-- DATA FOR THIS EXERCISE follows --

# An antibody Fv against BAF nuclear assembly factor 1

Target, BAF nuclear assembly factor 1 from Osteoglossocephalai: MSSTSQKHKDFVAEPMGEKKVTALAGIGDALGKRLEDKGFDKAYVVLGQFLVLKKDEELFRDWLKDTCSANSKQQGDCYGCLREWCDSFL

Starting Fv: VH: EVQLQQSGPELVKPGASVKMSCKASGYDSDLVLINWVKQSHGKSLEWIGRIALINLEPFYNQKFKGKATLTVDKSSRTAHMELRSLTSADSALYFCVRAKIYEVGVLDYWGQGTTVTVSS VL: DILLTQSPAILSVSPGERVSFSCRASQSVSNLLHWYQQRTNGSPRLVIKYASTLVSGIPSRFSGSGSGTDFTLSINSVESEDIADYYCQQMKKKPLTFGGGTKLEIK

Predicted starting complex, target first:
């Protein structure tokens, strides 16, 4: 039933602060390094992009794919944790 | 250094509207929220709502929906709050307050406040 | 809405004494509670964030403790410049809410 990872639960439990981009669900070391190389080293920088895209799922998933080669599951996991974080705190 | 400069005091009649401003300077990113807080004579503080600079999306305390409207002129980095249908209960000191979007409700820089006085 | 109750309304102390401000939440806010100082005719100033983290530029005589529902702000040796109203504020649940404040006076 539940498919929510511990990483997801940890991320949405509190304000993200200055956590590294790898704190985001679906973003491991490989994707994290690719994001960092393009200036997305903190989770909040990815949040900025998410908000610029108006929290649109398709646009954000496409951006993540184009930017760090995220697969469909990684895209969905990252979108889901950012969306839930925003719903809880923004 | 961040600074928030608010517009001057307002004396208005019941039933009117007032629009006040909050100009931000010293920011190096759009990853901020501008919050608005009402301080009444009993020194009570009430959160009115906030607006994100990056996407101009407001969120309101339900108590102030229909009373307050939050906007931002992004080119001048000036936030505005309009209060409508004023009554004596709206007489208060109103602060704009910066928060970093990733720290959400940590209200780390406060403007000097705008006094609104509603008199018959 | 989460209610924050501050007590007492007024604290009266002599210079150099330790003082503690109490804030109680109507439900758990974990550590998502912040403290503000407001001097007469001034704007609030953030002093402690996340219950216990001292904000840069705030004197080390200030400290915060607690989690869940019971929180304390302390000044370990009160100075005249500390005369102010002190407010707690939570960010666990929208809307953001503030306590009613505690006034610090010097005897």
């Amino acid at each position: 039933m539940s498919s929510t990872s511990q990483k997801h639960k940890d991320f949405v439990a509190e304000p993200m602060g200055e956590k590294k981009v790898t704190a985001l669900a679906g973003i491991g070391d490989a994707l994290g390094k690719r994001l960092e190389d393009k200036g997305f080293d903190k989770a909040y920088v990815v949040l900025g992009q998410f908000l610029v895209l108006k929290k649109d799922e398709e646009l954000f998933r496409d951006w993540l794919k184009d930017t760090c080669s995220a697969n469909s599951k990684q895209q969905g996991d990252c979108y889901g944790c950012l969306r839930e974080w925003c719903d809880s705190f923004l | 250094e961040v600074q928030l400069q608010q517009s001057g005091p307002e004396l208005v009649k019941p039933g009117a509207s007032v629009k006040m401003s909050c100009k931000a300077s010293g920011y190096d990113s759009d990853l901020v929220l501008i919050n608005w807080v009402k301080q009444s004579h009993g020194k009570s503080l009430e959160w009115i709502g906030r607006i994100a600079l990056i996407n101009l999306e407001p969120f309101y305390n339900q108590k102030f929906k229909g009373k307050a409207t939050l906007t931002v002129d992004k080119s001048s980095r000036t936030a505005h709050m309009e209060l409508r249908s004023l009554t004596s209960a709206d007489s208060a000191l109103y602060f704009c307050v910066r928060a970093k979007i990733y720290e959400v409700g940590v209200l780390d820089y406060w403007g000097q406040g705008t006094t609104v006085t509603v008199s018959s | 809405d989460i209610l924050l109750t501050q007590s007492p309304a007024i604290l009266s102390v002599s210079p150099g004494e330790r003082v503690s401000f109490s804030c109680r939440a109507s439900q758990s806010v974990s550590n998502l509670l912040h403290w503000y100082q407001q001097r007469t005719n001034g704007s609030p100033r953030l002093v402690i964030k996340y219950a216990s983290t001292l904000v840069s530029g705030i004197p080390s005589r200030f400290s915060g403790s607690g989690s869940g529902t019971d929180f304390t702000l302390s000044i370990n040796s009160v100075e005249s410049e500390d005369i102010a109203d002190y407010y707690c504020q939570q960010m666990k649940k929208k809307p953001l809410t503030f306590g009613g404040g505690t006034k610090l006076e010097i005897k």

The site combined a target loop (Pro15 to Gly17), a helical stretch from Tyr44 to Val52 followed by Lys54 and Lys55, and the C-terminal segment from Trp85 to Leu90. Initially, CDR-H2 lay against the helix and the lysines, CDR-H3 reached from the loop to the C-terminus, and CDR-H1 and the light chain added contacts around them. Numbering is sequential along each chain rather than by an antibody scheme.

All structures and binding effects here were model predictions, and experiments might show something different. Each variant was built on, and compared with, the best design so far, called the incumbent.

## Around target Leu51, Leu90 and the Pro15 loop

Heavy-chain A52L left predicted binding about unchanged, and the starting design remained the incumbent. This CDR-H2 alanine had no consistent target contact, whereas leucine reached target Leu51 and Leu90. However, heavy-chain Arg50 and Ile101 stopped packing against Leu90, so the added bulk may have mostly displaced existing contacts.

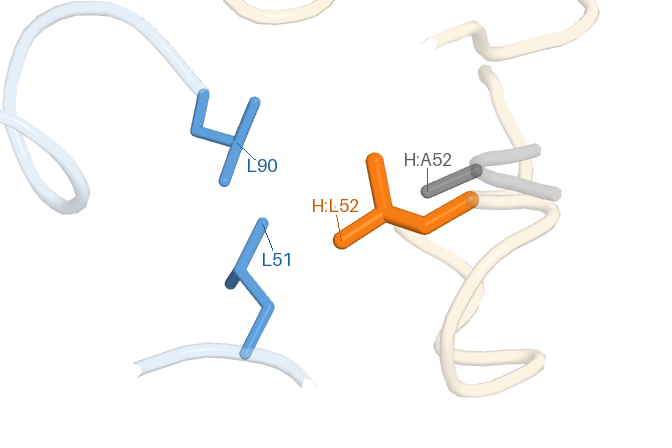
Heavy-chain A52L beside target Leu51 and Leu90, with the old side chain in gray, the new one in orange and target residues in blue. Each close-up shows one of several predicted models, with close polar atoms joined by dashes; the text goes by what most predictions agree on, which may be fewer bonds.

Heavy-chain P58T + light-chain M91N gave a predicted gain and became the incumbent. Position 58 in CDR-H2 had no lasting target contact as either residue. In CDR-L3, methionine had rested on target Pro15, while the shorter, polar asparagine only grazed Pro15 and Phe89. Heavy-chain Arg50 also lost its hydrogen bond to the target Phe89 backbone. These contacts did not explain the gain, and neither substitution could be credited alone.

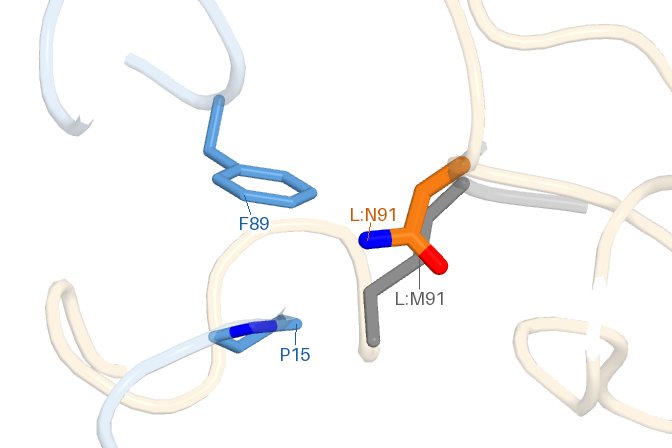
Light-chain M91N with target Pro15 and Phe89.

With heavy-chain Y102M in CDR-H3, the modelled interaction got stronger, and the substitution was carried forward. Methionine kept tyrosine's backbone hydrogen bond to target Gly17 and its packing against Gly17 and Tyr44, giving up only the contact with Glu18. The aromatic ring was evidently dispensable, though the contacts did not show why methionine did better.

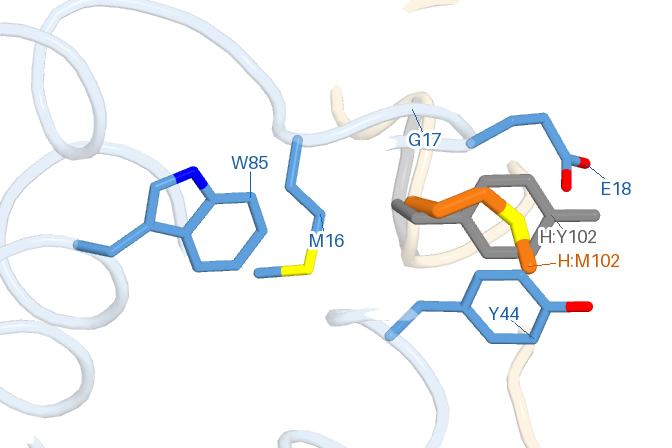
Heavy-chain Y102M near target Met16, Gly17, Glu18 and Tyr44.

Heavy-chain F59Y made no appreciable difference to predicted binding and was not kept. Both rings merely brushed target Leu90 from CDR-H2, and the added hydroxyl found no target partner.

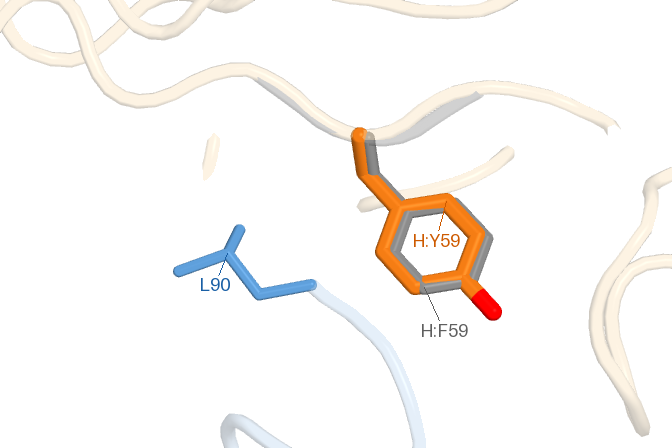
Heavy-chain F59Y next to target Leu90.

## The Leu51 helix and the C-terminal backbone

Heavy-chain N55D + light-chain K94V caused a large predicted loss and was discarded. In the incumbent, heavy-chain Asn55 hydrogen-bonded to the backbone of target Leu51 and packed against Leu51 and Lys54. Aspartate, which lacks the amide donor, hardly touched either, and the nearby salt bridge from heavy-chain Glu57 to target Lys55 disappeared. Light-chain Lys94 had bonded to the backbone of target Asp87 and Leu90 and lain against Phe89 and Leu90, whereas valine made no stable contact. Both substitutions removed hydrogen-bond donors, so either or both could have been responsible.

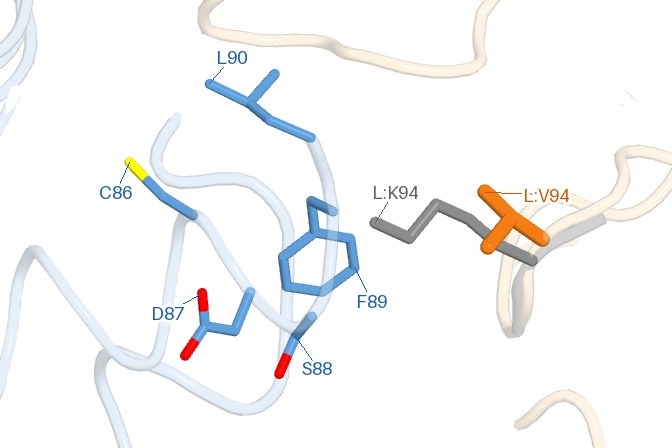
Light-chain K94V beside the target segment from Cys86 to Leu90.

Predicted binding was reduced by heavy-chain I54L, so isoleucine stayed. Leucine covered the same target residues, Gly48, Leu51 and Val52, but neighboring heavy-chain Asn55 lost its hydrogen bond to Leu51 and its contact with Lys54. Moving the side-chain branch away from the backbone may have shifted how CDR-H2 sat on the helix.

-- DATA FOR THIS EXERCISE concluded --

GOAL OF THE EXERCISE
An exact copy is needed of the entries above, starting at the line that holds "Heavy-chain A52L beside" and stopping at the line that holds "## The Leu51", both kept; pictures stay out.

ANSWER SPACE
Heavy-chain A52L beside target Leu51 and Leu90, with the old side chain in gray, the new one in orange and target residues in blue. Each close-up shows one of several predicted models, with close polar atoms joined by dashes; the text goes by what most predictions agree on, which may be fewer bonds.

Heavy-chain P58T + light-chain M91N gave a predicted gain and became the incumbent. Position 58 in CDR-H2 had no lasting target contact as either residue. In CDR-L3, methionine had rested on target Pro15, while the shorter, polar asparagine only grazed Pro15 and Phe89. Heavy-chain Arg50 also lost its hydrogen bond to the target Phe89 backbone. These contacts did not explain the gain, and neither substitution could be credited alone.

Light-chain M91N with target Pro15 and Phe89.

With heavy-chain Y102M in CDR-H3, the modelled interaction got stronger, and the substitution was carried forward. Methionine kept tyrosine's backbone hydrogen bond to target Gly17 and its packing against Gly17 and Tyr44, giving up only the contact with Glu18. The aromatic ring was evidently dispensable, though the contacts did not show why methionine did better.

Heavy-chain Y102M near target Met16, Gly17, Glu18 and Tyr44.

Heavy-chain F59Y made no appreciable difference to predicted binding and was not kept. Both rings merely brushed target Leu90 from CDR-H2, and the added hydroxyl found no target partner.

Heavy-chain F59Y next to target Leu90.

## The Leu51 helix and the C-terminal backbone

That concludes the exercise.